Three silicon diodes connected parallel to each other as shown. Forward voltage of diode is 0.7 V. Find current through diode A : 

• A. \(\frac{113}{3}\)mA
• B. \(\frac{113}{6}\)mA
• C. \(\frac{113}{9}\)mA
• D. \(\frac{226}{3}\)mA

Hint:

Always check the orientation of diodes first.
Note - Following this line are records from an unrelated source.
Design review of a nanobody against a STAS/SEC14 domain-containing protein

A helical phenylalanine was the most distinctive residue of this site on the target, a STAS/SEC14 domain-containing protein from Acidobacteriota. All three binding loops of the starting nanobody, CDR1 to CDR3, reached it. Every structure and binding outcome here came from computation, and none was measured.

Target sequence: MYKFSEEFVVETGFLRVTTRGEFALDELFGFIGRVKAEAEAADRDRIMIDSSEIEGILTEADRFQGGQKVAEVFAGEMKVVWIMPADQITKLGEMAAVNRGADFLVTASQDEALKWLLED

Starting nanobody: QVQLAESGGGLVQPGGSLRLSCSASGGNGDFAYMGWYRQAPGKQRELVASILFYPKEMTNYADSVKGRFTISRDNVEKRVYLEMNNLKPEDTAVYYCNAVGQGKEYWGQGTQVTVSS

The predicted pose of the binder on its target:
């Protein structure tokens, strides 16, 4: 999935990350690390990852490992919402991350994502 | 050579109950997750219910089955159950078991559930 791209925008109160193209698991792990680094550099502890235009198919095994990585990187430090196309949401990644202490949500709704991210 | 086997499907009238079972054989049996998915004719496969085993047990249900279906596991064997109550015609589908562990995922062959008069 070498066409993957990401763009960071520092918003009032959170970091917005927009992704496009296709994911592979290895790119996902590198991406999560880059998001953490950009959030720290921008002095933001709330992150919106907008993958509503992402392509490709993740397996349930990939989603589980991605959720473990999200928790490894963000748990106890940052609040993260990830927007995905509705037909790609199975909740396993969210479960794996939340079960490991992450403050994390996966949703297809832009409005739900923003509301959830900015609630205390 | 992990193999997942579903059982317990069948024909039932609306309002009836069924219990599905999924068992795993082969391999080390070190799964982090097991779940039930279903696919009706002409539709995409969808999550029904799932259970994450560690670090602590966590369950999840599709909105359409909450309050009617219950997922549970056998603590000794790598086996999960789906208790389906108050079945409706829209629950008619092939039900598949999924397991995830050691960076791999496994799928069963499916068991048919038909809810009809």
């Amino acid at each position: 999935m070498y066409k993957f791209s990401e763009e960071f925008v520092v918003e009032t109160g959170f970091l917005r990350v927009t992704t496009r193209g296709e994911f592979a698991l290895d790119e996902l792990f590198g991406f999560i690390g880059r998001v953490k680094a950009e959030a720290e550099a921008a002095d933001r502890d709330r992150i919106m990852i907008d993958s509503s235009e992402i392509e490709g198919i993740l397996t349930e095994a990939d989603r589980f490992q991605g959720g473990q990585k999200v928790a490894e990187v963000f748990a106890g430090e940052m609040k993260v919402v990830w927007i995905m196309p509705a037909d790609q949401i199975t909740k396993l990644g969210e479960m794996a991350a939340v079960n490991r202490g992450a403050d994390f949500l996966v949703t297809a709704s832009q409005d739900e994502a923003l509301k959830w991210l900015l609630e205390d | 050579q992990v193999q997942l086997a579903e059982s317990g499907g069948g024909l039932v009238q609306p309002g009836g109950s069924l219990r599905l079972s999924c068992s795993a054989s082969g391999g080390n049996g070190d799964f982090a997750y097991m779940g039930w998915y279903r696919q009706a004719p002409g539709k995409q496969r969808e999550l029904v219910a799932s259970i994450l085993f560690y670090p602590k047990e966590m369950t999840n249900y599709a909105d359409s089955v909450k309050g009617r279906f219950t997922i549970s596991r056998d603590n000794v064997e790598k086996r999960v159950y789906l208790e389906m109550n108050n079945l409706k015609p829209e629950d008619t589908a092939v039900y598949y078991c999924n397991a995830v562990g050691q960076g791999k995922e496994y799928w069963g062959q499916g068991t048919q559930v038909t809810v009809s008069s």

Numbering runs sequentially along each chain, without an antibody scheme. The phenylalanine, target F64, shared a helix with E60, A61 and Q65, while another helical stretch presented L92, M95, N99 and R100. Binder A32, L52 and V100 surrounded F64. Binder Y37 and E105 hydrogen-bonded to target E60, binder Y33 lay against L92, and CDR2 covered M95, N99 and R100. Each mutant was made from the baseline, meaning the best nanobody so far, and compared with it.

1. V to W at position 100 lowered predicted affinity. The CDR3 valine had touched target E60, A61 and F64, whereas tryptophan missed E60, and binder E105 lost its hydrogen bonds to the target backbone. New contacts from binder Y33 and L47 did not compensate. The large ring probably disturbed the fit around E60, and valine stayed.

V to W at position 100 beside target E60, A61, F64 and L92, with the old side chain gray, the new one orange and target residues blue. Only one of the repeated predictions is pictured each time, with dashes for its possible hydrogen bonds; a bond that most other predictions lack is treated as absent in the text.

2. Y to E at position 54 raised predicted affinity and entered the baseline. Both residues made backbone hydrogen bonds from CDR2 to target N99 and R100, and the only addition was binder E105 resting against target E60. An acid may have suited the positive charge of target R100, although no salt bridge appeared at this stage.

A reverse-biased diode (like B here) is effectively invisible to the current, simplifying the parallel branches.

Answer 1

The Correct Option is B

Step 1: Understanding the Concept:
In a DC circuit, a silicon diode conducts current only when it is forward-biased.
Once forward-biased, it acts like a voltage source of magnitude equal to its barrier potential (0.7 V for Silicon).
Diodes that are reverse-biased act as open circuits and do not conduct current.
Step 2: Key Formula or Approach:
1. Identify biasing: Diodes A and C are forward-biased, while diode B is reverse-biased.
2. Apply Kirchhoff's Voltage Law (KVL): \(V_{source} = I_{total}R + V_{diode}\).
3. Divide current: Since diodes A and C are in parallel and identical, \(I_A = \frac{I_{total}}{2}\).
Step 3: Detailed Explanation:
The supply voltage is \(V = 12 \text{ V}\) and the series resistance is \(R = 0.3 \text{ k}\Omega = 300 \Omega\).
The voltage across the parallel combination of forward-biased diodes (A and C) is fixed at the forward voltage drop: \(V_f = 0.7 \text{ V}\).
The voltage drop across the resistor is:
\[ V_R = V - V_f = 12 - 0.7 = 11.3 \text{ V} \]
The total current flowing out of the resistor is:
\[ I_{total} = \frac{V_R}{R} = \frac{11.3 \text{ V}}{300 \Omega} = \frac{11.3}{0.3} \text{ mA} = \frac{113}{3} \text{ mA} \]
This total current splits equally between the two parallel forward-biased diodes A and C:
\[ I_A = \frac{I_{total}}{2} = \frac{113/3}{2} = \frac{113}{6} \text{ mA} \]
Step 4: Final Answer:
The current flowing through diode A is \(\frac{113}{6}\) mA.